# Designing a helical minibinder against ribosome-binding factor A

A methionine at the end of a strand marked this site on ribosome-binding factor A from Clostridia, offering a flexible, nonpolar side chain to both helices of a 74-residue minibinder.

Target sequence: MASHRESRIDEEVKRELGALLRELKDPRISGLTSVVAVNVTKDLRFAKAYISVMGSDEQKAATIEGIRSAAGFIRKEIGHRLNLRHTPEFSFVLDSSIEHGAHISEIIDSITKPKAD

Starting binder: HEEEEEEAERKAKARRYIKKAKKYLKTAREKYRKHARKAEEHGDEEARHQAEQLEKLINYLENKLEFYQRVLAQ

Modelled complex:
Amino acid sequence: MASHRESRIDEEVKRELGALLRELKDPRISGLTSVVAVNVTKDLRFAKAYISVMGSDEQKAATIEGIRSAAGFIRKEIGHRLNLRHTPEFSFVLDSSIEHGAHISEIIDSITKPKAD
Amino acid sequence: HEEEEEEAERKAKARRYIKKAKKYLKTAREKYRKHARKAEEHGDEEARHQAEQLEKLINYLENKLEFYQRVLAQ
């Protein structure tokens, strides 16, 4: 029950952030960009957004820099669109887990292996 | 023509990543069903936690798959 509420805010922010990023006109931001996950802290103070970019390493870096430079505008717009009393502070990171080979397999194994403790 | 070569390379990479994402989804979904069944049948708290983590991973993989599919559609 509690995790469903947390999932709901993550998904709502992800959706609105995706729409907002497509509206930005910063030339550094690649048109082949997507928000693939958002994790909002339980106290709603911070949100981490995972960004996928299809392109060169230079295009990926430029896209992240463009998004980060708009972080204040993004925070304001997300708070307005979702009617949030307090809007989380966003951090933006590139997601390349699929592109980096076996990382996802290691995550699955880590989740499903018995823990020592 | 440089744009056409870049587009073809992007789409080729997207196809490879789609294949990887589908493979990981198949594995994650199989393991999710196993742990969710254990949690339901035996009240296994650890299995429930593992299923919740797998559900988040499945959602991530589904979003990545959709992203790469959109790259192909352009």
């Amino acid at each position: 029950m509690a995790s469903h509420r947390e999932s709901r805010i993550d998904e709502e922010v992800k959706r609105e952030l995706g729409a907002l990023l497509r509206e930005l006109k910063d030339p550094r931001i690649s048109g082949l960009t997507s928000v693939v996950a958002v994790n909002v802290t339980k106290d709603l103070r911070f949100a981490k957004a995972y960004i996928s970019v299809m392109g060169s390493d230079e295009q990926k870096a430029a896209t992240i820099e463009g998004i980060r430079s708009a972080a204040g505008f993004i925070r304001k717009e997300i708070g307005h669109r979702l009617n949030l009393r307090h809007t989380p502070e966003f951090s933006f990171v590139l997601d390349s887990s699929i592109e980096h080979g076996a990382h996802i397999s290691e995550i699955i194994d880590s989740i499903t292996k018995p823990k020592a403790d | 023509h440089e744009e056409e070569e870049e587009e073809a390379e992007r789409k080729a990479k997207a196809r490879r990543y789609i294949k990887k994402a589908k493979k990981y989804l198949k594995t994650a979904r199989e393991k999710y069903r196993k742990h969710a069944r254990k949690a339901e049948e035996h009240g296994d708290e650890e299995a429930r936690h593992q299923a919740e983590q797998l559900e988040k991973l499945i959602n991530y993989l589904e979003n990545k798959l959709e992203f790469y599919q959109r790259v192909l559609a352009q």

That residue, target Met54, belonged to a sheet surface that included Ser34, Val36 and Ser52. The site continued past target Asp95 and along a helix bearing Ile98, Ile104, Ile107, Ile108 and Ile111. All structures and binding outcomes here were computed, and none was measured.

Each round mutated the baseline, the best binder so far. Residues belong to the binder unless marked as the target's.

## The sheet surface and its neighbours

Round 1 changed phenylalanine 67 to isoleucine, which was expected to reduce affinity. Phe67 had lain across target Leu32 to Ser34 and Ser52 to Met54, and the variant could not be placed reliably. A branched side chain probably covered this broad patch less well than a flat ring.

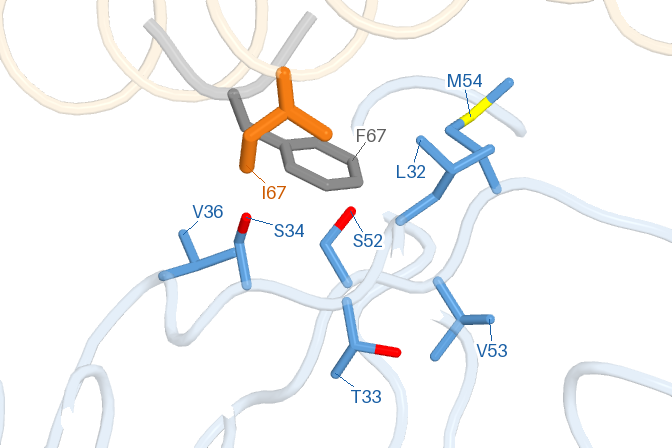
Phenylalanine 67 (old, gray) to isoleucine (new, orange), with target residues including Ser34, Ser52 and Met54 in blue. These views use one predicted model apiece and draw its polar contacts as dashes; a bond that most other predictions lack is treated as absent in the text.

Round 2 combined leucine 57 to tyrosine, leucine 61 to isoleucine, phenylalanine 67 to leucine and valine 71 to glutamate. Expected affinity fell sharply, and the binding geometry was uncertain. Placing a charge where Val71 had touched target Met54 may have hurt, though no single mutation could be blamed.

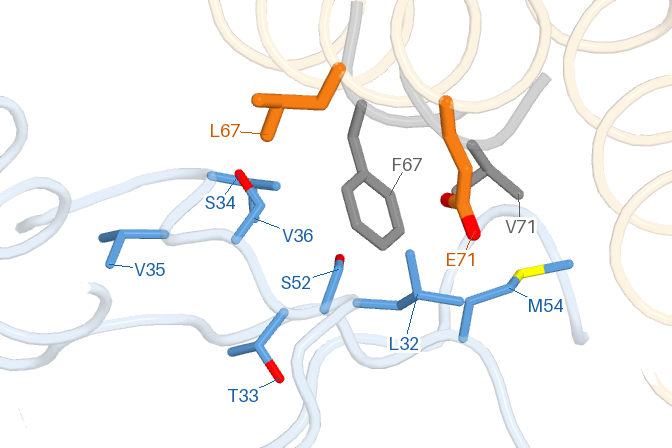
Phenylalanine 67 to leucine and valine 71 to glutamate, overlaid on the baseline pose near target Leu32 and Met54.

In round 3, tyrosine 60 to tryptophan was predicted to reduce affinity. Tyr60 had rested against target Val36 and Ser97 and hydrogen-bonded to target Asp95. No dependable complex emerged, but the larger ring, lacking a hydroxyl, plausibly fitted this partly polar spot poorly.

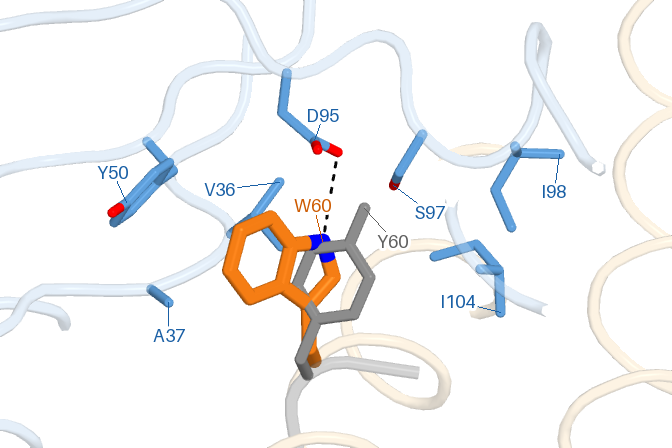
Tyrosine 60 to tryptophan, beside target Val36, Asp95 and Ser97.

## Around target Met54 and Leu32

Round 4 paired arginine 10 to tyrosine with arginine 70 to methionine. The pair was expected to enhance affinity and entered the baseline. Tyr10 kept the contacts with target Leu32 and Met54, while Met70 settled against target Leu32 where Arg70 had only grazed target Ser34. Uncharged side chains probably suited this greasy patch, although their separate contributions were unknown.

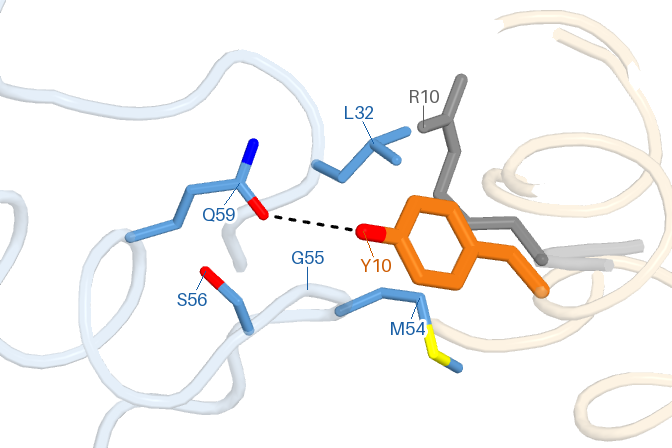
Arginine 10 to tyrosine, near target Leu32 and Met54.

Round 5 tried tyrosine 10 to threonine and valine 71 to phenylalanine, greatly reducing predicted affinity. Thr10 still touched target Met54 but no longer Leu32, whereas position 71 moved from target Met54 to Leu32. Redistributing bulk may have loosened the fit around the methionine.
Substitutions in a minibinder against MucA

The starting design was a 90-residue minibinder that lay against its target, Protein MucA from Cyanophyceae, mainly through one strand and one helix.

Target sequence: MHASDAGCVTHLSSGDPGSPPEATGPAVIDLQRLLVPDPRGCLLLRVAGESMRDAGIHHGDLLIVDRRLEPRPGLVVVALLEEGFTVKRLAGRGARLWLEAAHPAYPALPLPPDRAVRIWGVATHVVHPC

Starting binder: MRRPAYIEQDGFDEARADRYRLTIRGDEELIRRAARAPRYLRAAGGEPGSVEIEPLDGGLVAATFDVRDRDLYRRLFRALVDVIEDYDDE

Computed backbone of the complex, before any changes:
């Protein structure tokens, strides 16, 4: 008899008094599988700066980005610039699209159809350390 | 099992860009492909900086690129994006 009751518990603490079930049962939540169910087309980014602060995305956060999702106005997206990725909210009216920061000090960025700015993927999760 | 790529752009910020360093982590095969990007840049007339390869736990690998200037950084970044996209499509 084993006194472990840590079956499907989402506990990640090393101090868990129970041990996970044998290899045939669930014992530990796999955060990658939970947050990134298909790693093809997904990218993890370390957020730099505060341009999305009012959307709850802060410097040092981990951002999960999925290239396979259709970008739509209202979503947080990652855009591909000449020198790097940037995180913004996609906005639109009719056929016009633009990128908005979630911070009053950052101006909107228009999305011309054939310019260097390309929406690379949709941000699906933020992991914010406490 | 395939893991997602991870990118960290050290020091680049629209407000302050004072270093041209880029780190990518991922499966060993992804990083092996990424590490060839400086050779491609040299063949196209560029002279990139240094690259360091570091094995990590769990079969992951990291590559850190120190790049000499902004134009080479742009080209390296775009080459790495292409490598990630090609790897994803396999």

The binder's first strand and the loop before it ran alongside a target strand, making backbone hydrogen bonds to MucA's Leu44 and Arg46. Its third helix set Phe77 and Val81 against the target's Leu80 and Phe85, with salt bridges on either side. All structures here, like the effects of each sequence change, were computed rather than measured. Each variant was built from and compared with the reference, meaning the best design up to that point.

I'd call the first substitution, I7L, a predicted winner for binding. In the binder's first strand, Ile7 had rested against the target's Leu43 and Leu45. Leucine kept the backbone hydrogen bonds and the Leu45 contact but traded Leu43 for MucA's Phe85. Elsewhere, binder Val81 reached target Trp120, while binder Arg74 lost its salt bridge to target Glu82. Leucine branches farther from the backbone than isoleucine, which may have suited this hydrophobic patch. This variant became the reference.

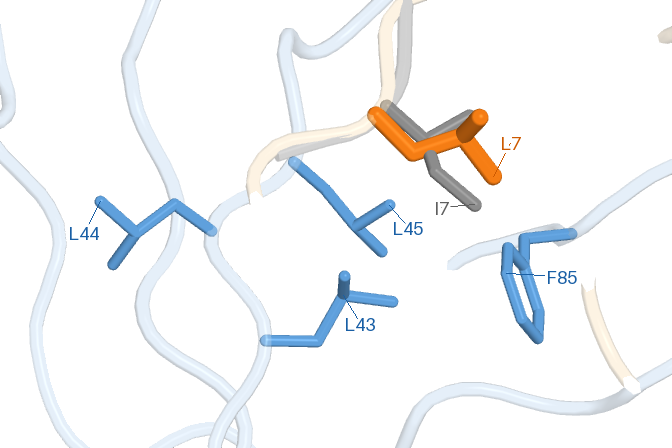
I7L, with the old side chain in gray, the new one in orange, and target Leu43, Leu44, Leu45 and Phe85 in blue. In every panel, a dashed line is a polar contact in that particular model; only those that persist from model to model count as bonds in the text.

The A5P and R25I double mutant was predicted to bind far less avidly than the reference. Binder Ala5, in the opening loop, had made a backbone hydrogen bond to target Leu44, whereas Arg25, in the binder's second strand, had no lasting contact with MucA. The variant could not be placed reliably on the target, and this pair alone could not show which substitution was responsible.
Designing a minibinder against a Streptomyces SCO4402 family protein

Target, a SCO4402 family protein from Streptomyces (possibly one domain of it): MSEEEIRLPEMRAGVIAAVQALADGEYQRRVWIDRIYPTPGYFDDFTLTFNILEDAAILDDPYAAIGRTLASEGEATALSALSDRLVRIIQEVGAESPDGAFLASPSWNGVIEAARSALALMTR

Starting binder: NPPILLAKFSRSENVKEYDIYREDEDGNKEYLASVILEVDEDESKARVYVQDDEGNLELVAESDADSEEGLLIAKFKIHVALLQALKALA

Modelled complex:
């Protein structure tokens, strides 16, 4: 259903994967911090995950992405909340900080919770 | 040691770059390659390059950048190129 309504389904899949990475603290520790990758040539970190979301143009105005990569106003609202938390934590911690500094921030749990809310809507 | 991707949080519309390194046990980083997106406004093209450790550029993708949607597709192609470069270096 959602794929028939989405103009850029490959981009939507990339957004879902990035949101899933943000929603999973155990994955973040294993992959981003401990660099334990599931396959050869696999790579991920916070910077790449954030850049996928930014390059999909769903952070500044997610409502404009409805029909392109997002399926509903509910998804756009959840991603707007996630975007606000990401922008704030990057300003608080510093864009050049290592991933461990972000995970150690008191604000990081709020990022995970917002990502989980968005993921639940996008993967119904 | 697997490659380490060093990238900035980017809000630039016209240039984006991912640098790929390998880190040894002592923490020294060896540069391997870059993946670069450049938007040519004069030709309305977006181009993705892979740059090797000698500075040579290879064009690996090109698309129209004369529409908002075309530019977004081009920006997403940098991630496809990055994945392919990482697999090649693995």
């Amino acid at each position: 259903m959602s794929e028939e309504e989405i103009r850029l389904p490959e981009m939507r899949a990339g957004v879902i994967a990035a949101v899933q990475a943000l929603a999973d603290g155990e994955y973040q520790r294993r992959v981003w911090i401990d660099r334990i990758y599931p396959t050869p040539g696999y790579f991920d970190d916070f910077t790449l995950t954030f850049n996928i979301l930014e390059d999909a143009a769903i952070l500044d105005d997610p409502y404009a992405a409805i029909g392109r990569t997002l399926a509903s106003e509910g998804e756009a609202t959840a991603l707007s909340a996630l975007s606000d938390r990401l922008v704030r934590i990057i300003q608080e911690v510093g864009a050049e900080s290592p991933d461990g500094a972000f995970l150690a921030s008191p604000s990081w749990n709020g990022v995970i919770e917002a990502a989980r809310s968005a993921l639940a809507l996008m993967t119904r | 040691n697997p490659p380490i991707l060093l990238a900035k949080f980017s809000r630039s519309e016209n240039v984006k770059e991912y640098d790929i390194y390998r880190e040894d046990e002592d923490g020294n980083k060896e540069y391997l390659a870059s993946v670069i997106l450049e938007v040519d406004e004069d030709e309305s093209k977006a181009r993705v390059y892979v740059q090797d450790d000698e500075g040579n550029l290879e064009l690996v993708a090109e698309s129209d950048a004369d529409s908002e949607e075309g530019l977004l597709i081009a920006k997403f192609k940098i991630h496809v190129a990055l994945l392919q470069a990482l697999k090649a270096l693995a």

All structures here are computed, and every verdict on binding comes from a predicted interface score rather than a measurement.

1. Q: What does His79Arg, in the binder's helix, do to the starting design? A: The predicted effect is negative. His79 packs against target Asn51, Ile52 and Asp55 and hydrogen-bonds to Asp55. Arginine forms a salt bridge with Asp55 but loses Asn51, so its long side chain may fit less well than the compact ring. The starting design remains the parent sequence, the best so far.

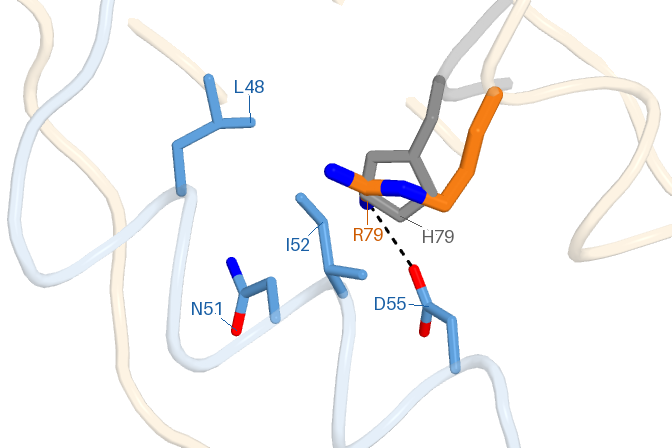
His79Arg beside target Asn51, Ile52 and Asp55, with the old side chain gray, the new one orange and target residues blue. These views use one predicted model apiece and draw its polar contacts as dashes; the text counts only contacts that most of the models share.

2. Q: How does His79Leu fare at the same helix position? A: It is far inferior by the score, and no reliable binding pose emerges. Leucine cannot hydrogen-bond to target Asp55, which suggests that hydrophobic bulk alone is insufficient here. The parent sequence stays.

▸ Problem to work on: Search the listing above for the string "Designing" and copy each line that has it.

▸ Response area:
# Designing a helical minibinder against ribosome-binding factor A
Designing a minibinder against a Streptomyces SCO4402 family protein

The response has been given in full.